[Start of Attachment]
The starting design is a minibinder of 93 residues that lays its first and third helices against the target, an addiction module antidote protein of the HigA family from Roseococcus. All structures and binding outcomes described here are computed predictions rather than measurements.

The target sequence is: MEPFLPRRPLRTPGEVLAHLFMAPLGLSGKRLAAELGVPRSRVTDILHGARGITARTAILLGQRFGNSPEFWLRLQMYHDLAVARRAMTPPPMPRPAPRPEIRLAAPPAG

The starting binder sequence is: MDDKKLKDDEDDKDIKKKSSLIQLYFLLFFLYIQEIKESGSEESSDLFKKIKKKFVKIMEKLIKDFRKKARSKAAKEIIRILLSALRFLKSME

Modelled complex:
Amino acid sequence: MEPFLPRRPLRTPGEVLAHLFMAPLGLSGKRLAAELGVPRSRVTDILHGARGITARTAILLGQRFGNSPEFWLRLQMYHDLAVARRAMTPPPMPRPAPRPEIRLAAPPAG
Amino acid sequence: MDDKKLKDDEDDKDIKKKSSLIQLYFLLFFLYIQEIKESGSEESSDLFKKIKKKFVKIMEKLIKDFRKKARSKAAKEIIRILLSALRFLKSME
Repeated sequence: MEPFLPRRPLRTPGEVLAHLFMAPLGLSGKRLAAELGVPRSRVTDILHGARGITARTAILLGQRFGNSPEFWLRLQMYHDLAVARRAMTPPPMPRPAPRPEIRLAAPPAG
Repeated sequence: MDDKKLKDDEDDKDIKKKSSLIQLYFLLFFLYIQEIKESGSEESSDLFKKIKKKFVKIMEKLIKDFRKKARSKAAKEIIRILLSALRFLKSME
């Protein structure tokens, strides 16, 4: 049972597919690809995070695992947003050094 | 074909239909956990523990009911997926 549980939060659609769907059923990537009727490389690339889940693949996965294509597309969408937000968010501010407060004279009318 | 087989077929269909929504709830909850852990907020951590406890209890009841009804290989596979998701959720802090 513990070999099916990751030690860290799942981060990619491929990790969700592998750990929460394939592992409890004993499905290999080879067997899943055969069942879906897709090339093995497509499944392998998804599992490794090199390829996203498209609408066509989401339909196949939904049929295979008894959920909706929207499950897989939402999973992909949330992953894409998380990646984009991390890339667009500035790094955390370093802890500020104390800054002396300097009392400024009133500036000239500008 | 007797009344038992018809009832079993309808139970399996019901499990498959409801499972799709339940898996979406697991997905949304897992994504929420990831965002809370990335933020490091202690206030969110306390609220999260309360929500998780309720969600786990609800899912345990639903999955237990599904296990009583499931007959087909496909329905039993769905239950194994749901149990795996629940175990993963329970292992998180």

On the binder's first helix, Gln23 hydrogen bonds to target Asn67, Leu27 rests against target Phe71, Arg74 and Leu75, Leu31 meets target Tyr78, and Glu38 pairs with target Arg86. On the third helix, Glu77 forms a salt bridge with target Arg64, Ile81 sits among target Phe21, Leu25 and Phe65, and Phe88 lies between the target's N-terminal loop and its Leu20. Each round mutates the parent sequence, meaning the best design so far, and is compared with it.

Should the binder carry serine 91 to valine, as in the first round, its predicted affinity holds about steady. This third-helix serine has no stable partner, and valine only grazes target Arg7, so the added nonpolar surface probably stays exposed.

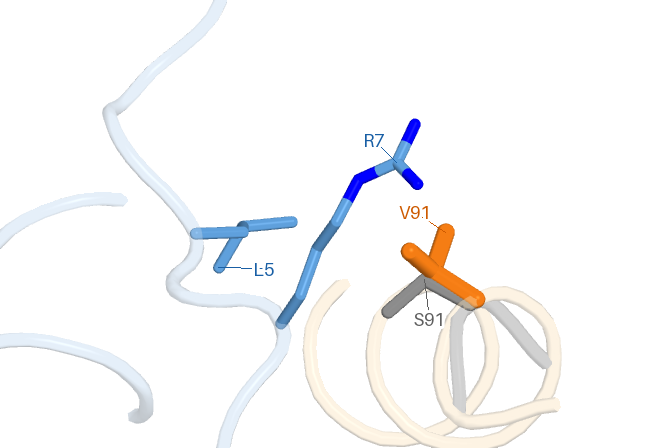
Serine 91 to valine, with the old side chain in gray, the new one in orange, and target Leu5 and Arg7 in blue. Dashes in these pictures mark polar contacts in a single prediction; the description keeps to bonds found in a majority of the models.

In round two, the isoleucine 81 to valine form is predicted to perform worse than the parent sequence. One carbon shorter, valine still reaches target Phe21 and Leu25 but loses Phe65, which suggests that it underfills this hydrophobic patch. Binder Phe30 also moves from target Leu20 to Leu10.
[End of Attachment]
Count each line of the entries that holds the word "MDDKKLKDDEDDKDIKKKSSLIQLYFLLFFLYIQEIKESGSEESSDLFKKIKKKFVKIMEKLIKDFRKKARSKAAKEIIRILLSALRFLKSME", then state the total and nothing more.

Finished task
3